• Input data:
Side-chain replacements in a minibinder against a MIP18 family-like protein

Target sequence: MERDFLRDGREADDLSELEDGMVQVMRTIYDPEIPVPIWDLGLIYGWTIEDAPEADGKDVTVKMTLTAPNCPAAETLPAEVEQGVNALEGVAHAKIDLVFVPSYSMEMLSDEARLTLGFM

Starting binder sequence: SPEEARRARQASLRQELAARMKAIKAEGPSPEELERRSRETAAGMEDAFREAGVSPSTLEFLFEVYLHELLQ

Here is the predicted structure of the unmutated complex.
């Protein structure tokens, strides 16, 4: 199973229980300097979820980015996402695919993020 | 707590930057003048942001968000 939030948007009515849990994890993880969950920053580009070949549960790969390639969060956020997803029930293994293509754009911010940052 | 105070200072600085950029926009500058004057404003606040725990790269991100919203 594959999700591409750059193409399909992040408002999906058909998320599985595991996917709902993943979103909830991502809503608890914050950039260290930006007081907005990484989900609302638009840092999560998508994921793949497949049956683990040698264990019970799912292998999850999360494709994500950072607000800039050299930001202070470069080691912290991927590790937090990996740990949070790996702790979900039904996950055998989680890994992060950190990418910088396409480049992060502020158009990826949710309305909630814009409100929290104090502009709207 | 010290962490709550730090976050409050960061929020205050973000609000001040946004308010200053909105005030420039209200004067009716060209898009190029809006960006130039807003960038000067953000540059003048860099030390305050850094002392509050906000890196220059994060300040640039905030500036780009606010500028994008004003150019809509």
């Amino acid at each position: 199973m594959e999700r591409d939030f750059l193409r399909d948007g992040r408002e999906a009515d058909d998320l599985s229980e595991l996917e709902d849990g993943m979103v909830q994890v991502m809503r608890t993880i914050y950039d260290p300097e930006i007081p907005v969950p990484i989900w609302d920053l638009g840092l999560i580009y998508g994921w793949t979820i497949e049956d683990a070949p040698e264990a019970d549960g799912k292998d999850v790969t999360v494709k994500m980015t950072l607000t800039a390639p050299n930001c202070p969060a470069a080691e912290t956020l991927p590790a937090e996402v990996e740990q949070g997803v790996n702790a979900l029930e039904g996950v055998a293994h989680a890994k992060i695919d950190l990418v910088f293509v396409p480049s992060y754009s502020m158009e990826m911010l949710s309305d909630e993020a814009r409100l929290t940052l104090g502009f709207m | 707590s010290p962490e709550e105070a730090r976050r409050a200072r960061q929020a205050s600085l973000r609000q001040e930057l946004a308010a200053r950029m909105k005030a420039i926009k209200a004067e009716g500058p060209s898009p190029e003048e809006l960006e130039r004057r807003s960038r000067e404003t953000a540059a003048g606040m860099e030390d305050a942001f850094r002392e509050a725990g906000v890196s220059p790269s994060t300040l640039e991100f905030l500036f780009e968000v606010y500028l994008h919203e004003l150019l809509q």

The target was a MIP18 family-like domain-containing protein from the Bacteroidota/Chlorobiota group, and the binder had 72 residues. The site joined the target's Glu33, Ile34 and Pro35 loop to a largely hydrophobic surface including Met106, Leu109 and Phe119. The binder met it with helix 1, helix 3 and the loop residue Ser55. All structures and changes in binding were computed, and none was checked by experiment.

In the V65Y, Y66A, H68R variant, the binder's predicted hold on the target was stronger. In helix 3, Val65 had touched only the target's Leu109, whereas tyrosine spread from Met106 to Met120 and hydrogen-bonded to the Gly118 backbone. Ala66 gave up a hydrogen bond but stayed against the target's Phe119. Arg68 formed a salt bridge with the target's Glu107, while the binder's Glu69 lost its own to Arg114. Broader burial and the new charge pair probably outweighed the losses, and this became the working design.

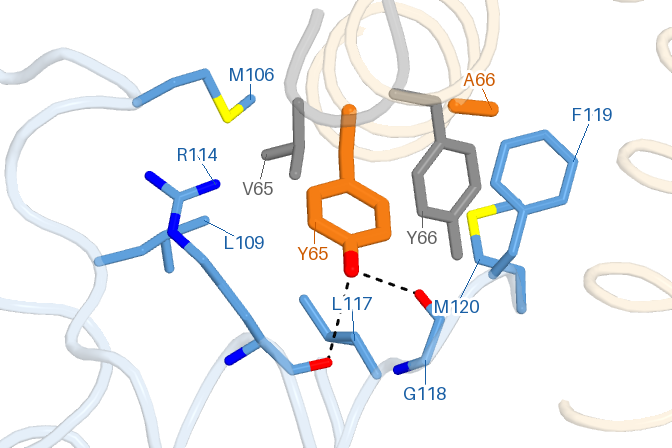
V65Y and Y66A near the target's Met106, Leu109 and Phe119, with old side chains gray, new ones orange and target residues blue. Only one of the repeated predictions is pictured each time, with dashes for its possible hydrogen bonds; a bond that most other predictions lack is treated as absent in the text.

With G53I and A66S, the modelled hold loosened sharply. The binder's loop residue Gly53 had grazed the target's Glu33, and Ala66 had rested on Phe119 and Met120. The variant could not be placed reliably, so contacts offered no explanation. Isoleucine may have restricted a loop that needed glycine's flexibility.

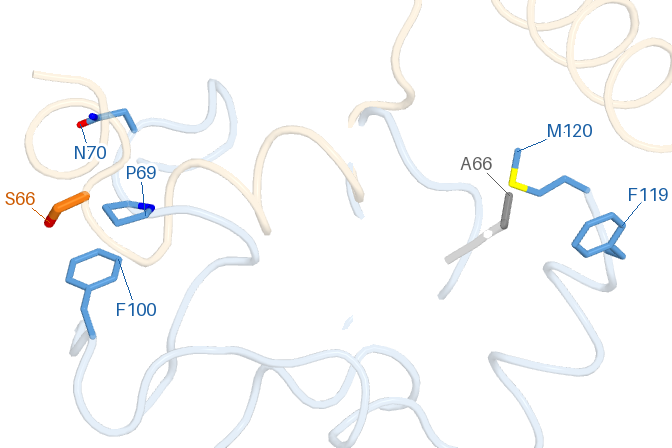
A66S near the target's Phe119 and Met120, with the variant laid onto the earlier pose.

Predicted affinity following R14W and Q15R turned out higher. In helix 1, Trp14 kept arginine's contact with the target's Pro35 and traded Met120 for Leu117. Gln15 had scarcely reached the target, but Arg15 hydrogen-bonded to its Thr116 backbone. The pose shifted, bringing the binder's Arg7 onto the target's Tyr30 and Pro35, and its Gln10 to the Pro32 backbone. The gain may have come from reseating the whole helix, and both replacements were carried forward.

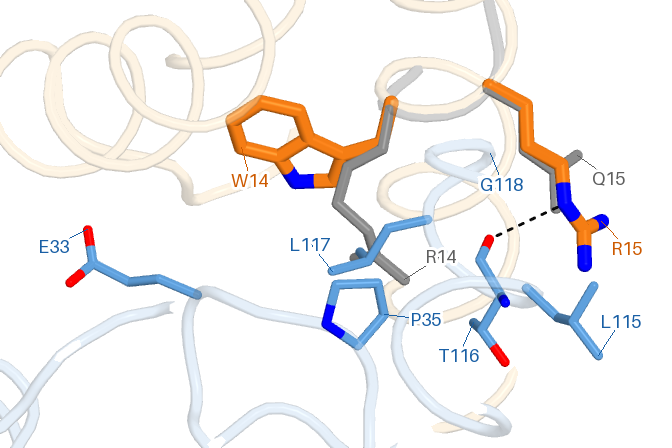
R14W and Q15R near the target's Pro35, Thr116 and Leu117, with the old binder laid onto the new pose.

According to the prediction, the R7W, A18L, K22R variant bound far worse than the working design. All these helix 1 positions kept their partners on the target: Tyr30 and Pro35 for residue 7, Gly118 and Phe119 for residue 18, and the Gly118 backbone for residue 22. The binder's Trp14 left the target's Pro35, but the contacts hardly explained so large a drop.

• Aim of the task:
Search the records for the string "sequence" and, wherever a line contains it, please copy that line.

• Written response:
Target sequence: MERDFLRDGREADDLSELEDGMVQVMRTIYDPEIPVPIWDLGLIYGWTIEDAPEADGKDVTVKMTLTAPNCPAAETLPAEVEQGVNALEGVAHAKIDLVFVPSYSMEMLSDEARLTLGFM
Starting binder sequence: SPEEARRARQASLRQELAARMKAIKAEGPSPEELERRSRETAAGMEDAFREAGVSPSTLEFLFEVYLHELLQ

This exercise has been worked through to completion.